基于RNA-Seq高通量测序技术的大口黑鲈转录组分析

    作者简介:黄 勇(1979—),男,博士,副教授,从事水产经济动物非编码RNA调控研究。E-mail: huangyong1979111@126.com
  • 1. 河南科技大学动物科技学院,河南 洛阳 471023
  • 2. 中国水产科学研究院珠江水产研究所,广东 广州 510380
  • 3. 中国水产科学研究院南海水产研究所,广东省渔业生态环境重点实验室,广东 广州 510380

摘要: 文章以大口黑鲈(Micropterus salmoides)组织作为研究对象,利用RNA-seq技术进行转录本测序和数据分析,经拼接组装,最终获得35 659条unigenes,序列平均长度738 bp,序列长度中位数 (N50)为1 052 bp。另外从长度分布与GC含量等方面对unigenes进行评估,数据显示测序质量好、可信度高。使用6大数据库 (KOG、Nr、Pfam、Swiss-Prot、GO和KEGG) 注释大口黑鲈转录组unigenes,分别对应有15 832、21 279、14 524、16 973、15 024和11 185条unigenes获得注释。其中,5 617条unigenes在以上所有数据库中同时注释成功,17 253条unigenes至少被一个数据库注释。KEGG分析结果显示,获得注释的11 185条unigenes被划分到267个代谢通路中,参与信号转导通路的unigenes数量最多,共有1 349条(12.06%)。另外还检测到4 030个微卫星 (SSR)位点。通过对大口黑鲈转录组测序,获得了大量的转录组信息,为大口黑鲈的功能基因克隆、基因组学、遗传多样性分析、分子标记开发及遗传改良等研究奠定了基础。

English Abstract

  • 大口黑鲈(Micropterus salmoides)俗名加州鲈,原产于北美洲的密西西比河水系,属于鲈形目、太阳鱼科、黑鲈属,具有生长迅速、抗病力强、肉质鲜美、耐低温和易捕捞等特点,是重要的淡水名特优养殖肉食性鱼类之一。从20世纪80年代初引种到广东省,现在全国大部分水产养殖地区均有养殖。但20多年来,由于种质的提纯复壮工作严重滞后,使得大口黑鲈养殖群体遗传多样性降低,导致出现种质严重退化的现象,降低了生产性能。

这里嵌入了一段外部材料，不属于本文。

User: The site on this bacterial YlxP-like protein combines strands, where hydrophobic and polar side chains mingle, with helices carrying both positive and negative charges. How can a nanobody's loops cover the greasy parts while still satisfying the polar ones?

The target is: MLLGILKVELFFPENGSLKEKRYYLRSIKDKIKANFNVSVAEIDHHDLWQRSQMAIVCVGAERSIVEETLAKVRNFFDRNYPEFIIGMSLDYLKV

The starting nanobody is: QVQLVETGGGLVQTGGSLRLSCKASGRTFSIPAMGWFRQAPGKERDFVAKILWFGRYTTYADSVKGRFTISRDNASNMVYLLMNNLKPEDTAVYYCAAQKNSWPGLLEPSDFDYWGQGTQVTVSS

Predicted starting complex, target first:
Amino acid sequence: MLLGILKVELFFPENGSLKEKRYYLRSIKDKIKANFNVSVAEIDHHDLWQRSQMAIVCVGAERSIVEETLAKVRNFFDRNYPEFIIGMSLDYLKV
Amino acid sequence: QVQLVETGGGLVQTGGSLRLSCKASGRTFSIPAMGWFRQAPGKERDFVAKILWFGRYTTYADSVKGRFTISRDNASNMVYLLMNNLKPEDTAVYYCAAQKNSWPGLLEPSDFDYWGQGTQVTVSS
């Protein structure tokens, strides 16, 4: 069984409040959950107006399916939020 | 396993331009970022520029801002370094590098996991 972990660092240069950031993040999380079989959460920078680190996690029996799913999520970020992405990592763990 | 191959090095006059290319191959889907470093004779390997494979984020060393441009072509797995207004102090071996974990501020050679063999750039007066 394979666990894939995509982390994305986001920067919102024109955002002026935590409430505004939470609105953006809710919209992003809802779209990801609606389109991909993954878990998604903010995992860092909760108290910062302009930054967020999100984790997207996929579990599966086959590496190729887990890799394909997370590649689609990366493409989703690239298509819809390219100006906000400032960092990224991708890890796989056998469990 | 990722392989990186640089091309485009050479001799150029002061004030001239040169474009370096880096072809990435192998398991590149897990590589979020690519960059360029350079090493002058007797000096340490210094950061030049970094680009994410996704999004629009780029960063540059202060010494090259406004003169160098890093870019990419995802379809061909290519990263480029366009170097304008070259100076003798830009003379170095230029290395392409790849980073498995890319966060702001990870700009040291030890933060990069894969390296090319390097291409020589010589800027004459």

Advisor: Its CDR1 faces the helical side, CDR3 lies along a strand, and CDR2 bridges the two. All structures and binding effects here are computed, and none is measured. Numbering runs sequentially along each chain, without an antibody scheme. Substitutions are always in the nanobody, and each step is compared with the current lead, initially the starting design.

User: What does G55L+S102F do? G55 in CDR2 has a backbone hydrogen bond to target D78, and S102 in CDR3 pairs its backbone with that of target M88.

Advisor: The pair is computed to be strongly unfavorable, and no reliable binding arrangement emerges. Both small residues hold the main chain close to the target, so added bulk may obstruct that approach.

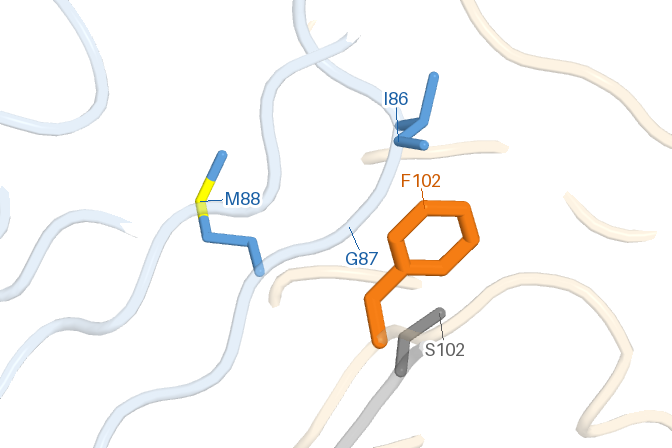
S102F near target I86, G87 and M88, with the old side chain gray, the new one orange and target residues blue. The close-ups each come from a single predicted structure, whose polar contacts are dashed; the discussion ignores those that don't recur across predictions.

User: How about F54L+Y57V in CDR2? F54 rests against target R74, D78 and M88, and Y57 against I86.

    高通量RNA测序技术即RNA-seq技术,能够在没有该物种完整基因组序列的前提下,准确获取特定组织在某一状态下转录组基因的全面信息,完整记录该条件下基因表达水平、生物学过程的分子机制以及遗传标记信息等[1-7]。当前大口黑鲈基因组序列未知,遗传背景尚不清楚,限制了对大口黑鲈相关功能基因(如与生长、繁殖和抗病等重要经济性状相关的基因)的挖掘;也造成其基因组学研究的困难。因此,丰富大口黑鲈转录组信息具有重要的科学研究价值。

    鉴于此,本研究利用RNA-Seq测序技术开展大口黑鲈组织的高通量转录组测序,通过对获得的转录本数据进行拼接与组装、基因功能注释以及微卫星 (SSR)位点挖掘等研究,获得更多的大口黑鲈转录本和更为全面的转录组信息,以期为大口黑鲈重要功能基因的发掘、相关基因克隆与表达和品种改良等问题奠定理论基础。

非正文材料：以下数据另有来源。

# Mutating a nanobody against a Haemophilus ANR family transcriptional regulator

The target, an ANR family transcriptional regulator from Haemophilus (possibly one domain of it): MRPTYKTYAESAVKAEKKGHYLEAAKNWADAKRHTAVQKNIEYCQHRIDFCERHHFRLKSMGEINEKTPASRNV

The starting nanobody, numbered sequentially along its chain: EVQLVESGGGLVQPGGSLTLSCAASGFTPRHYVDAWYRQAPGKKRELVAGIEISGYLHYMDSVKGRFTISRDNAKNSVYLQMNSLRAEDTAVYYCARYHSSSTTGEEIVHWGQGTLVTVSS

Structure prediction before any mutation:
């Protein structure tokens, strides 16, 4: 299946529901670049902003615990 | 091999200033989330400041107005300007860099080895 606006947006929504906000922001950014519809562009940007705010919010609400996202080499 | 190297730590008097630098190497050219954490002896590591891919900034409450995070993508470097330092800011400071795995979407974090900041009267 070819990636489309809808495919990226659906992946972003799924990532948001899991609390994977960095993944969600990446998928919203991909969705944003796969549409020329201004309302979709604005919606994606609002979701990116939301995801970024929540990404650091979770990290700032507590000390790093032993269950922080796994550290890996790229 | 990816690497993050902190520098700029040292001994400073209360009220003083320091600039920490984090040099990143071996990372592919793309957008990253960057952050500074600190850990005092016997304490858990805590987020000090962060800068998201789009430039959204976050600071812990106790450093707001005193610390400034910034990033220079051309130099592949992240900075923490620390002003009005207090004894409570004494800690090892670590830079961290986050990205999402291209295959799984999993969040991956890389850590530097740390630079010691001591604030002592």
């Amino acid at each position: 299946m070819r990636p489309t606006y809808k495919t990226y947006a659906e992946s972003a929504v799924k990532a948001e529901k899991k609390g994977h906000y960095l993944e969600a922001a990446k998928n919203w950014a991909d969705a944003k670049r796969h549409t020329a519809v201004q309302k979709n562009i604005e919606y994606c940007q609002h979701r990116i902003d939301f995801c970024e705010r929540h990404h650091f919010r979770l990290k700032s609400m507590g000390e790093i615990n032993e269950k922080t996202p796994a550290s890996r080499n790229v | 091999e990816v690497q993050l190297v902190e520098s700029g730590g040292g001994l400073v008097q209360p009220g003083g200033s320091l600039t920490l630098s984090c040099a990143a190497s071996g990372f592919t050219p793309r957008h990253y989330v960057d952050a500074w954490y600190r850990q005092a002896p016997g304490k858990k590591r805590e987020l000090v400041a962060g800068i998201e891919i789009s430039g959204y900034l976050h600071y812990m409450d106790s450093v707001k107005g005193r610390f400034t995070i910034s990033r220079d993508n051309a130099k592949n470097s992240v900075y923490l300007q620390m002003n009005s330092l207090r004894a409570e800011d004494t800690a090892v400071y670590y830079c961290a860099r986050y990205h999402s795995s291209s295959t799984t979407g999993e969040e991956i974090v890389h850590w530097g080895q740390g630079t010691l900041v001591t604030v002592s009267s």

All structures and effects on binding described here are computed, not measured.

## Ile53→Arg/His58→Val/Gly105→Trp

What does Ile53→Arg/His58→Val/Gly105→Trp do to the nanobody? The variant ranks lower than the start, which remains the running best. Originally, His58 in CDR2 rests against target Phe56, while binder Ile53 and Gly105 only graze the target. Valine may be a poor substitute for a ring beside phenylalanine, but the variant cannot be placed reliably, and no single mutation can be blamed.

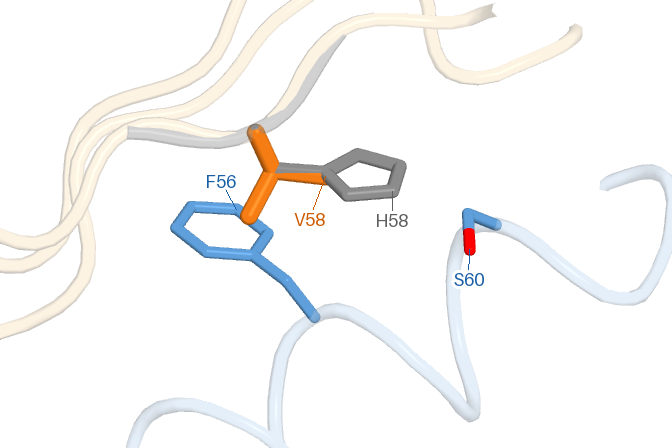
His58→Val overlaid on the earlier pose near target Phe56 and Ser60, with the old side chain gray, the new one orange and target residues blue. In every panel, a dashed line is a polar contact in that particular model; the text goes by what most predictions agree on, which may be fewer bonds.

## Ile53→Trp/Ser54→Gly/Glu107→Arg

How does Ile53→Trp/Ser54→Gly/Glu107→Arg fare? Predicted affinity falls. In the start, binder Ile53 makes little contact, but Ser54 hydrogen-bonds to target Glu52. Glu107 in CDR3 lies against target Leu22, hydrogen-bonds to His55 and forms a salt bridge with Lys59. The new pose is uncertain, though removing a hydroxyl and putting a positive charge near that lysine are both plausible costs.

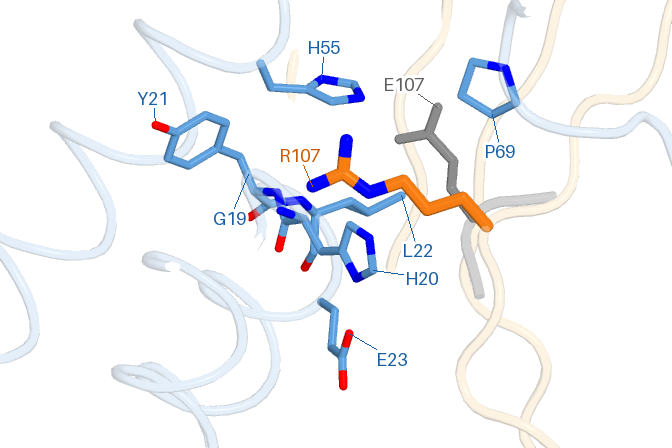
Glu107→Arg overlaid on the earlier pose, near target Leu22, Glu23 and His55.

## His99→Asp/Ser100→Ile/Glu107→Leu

    • 实验材料为体表无伤健康的大口黑鲈3尾,体质量500~700 g。均采集自中国水产科学研究院珠江水产研究所养殖基地。

    • 取样于2016年5月13日上午10时进行,分别取大口黑鲈脾脏、肌肉、肾脏、肝脏、心脏、胃和性腺组织,取样规格100 mg,于– 80 ℃超低温冰箱中保存备用。

    • 将上述大口黑鲈组织样品分别进行总RNA抽提,按照Invitrogen公司的Trizol Reagent试剂说明书方法进行操作。样品符合转录组RNA检测标准:RNA总量≥10 μg,OD260/280为1.8~2.1,28S∶18S≥1.5∶1.0,RIN (RNA integrity number)≥8.0。通过1.2%琼脂糖凝胶电泳和Nanodrop-2000核酸蛋白测定仪检测总RNA的完整性和纯度质量,以保证使用合格的样品进行转录组测序。随后将检测合格的RNA组织样品各取10 μL混合为一个样品,准备后续测序分析。

    • 利用Oligo (dT)磁珠和磁分离器分离并纯化出mRNA,将mRNA打断为片段,通过RT-PCR扩增富集得到大口黑鲈转录组cDNA文库,最后将构建好的文库进行高通量测序。测序部分由联川生物科技有限公司(杭州)协助完成,并对所获得的序列进行拼接组装及SSR分析。最后将组装得到的大口黑鲈转录本数据与6个公共数据库Swiss-Prot (Swiss Prot protein database)、Nr (non-redundant protein sequences)、KEGG (Kyoto Encyclopedia of Genes and Genomes)、KOG (Eukaryotic Ortholog Groups)、Pfam (protein families database)和GO (Gene Ontology)进行Blast比对。选择阀值条件为E value<1e−10,通过序列相似性进行功能注释。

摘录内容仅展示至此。